Scan the entries that follow and copy out every line containing "variant".

Stored items
'''
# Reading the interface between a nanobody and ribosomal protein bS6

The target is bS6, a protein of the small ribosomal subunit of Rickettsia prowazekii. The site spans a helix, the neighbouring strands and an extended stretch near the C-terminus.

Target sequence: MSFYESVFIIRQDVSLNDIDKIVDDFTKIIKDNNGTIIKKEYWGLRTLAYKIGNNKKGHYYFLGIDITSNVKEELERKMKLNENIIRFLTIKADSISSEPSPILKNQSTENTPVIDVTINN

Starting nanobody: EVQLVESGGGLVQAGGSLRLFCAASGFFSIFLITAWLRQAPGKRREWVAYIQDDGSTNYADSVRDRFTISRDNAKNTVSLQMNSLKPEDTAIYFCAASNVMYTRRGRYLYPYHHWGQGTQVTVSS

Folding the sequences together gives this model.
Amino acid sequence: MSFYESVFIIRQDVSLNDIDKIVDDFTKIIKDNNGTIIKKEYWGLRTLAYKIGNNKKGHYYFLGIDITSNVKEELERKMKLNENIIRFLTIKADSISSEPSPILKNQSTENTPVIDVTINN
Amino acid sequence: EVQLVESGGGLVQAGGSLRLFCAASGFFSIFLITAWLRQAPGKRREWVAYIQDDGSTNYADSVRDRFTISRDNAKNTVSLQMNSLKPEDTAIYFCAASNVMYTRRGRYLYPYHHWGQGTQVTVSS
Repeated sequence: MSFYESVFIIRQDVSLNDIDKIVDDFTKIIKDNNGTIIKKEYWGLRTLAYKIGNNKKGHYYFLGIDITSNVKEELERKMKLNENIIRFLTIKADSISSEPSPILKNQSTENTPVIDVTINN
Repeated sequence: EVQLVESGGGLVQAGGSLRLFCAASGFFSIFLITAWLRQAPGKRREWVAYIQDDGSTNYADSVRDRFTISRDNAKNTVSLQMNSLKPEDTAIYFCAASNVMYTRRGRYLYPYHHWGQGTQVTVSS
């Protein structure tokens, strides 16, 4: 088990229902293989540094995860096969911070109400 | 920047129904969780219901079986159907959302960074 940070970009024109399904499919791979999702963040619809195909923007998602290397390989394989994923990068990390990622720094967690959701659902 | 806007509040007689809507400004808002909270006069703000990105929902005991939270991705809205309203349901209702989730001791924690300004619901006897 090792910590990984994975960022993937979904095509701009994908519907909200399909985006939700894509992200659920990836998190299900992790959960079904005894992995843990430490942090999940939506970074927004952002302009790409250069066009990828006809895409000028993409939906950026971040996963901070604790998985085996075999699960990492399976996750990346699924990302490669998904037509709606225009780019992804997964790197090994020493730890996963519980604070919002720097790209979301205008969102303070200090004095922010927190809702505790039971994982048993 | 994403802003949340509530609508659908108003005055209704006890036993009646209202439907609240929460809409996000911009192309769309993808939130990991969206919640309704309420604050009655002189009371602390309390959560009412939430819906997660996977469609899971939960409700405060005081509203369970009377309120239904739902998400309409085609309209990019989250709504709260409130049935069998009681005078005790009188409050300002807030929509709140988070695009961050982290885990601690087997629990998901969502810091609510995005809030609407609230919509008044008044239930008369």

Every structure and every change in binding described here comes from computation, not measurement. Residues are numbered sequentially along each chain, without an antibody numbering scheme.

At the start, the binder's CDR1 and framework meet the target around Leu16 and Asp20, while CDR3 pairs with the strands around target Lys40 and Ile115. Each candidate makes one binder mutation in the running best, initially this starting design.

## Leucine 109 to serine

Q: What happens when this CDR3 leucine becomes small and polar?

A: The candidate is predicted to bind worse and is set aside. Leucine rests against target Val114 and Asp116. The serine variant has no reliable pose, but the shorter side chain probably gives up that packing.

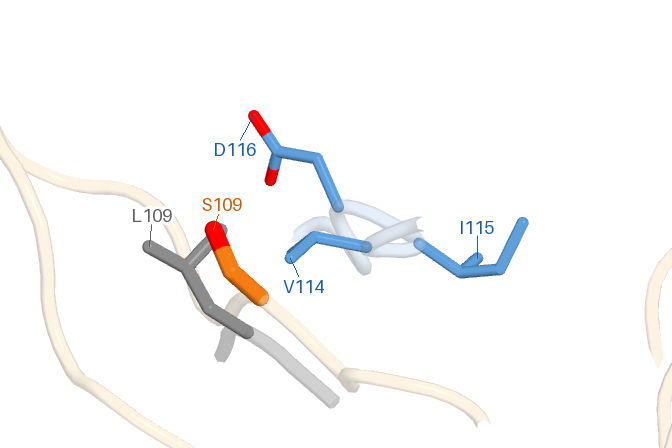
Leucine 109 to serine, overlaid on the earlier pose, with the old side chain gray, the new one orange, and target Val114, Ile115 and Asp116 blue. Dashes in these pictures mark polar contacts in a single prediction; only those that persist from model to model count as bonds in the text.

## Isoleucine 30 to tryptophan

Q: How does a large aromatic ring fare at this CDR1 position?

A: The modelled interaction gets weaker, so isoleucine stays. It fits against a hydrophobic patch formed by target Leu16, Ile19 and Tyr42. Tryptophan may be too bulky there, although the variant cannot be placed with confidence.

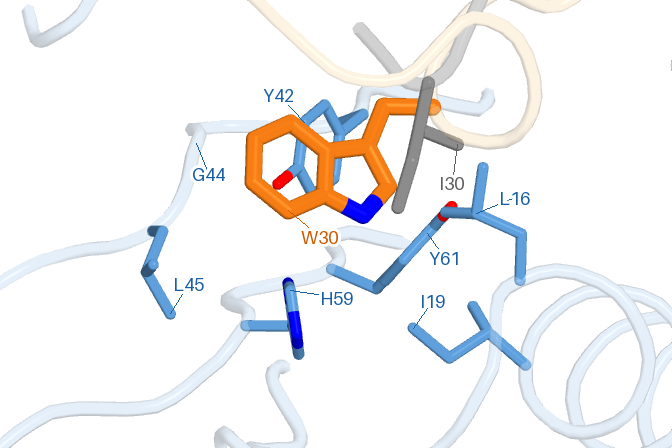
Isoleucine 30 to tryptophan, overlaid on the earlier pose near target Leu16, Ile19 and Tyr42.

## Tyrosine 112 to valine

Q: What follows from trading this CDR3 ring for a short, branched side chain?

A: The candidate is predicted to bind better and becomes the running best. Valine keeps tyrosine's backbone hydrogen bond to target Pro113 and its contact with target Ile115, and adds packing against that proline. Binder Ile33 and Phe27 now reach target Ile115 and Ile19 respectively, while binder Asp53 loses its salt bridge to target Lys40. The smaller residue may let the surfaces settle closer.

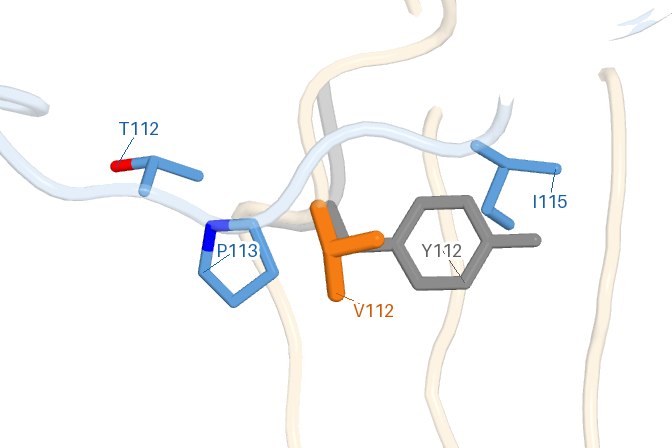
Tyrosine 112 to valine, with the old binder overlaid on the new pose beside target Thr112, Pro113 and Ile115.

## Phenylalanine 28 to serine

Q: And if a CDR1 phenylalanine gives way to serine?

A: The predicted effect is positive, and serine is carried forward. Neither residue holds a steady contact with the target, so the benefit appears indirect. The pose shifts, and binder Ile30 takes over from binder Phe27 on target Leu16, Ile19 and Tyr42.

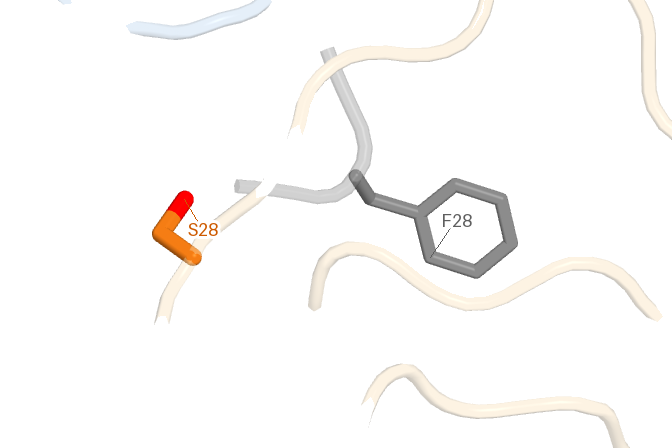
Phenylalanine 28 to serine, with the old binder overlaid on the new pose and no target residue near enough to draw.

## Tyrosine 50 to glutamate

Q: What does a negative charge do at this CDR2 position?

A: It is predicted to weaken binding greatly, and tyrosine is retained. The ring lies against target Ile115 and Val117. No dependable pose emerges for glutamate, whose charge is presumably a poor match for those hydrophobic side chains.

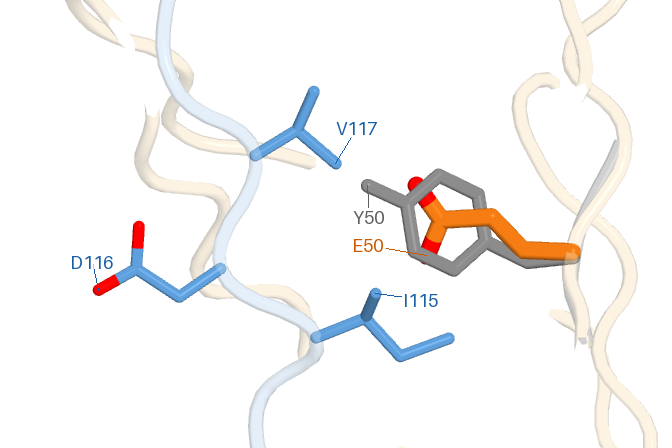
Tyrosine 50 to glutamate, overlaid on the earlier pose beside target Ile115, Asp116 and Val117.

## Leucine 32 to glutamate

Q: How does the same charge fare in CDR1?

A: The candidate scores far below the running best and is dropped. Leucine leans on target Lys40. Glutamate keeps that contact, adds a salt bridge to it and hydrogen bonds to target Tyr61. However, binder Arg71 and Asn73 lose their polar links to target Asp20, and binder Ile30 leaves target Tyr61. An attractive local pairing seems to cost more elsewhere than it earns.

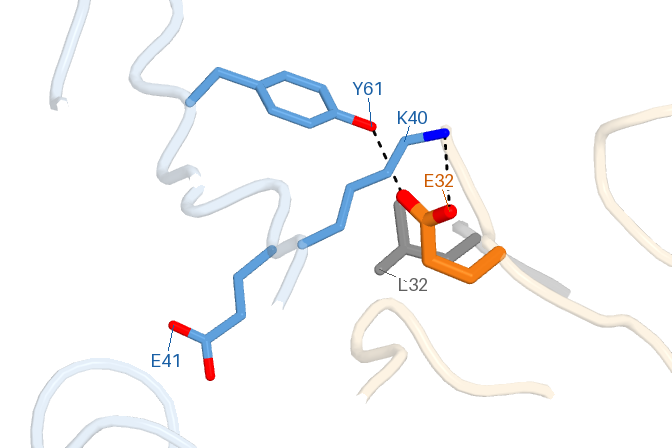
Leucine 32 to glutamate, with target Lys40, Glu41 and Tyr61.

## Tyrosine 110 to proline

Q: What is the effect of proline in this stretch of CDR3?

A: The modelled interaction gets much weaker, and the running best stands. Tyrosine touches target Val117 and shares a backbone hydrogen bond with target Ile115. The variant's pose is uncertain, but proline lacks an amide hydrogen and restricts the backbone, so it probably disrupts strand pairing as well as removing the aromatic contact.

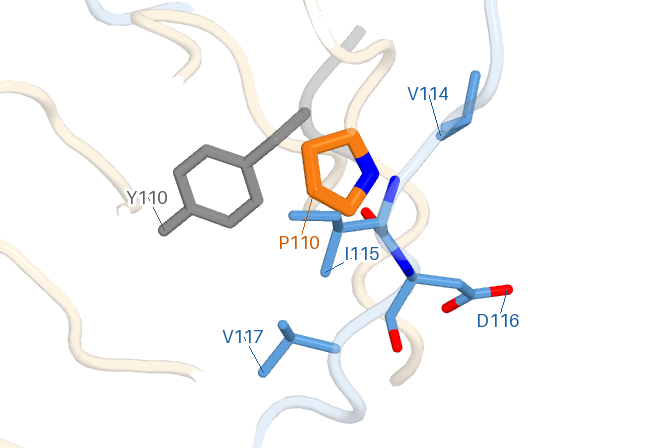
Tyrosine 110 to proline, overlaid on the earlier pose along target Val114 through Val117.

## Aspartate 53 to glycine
'''
• Answer box:
A: The candidate is predicted to bind worse and is set aside. Leucine rests against target Val114 and Asp116. The serine variant has no reliable pose, but the shorter side chain probably gives up that packing.
A: The modelled interaction gets weaker, so isoleucine stays. It fits against a hydrophobic patch formed by target Leu16, Ile19 and Tyr42. Tryptophan may be too bulky there, although the variant cannot be placed with confidence.
A: The modelled interaction gets much weaker, and the running best stands. Tyrosine touches target Val117 and shares a backbone hydrogen bond with target Ile115. The variant's pose is uncertain, but proline lacks an amide hydrogen and restricts the backbone, so it probably disrupts strand pairing as well as removing the aromatic contact.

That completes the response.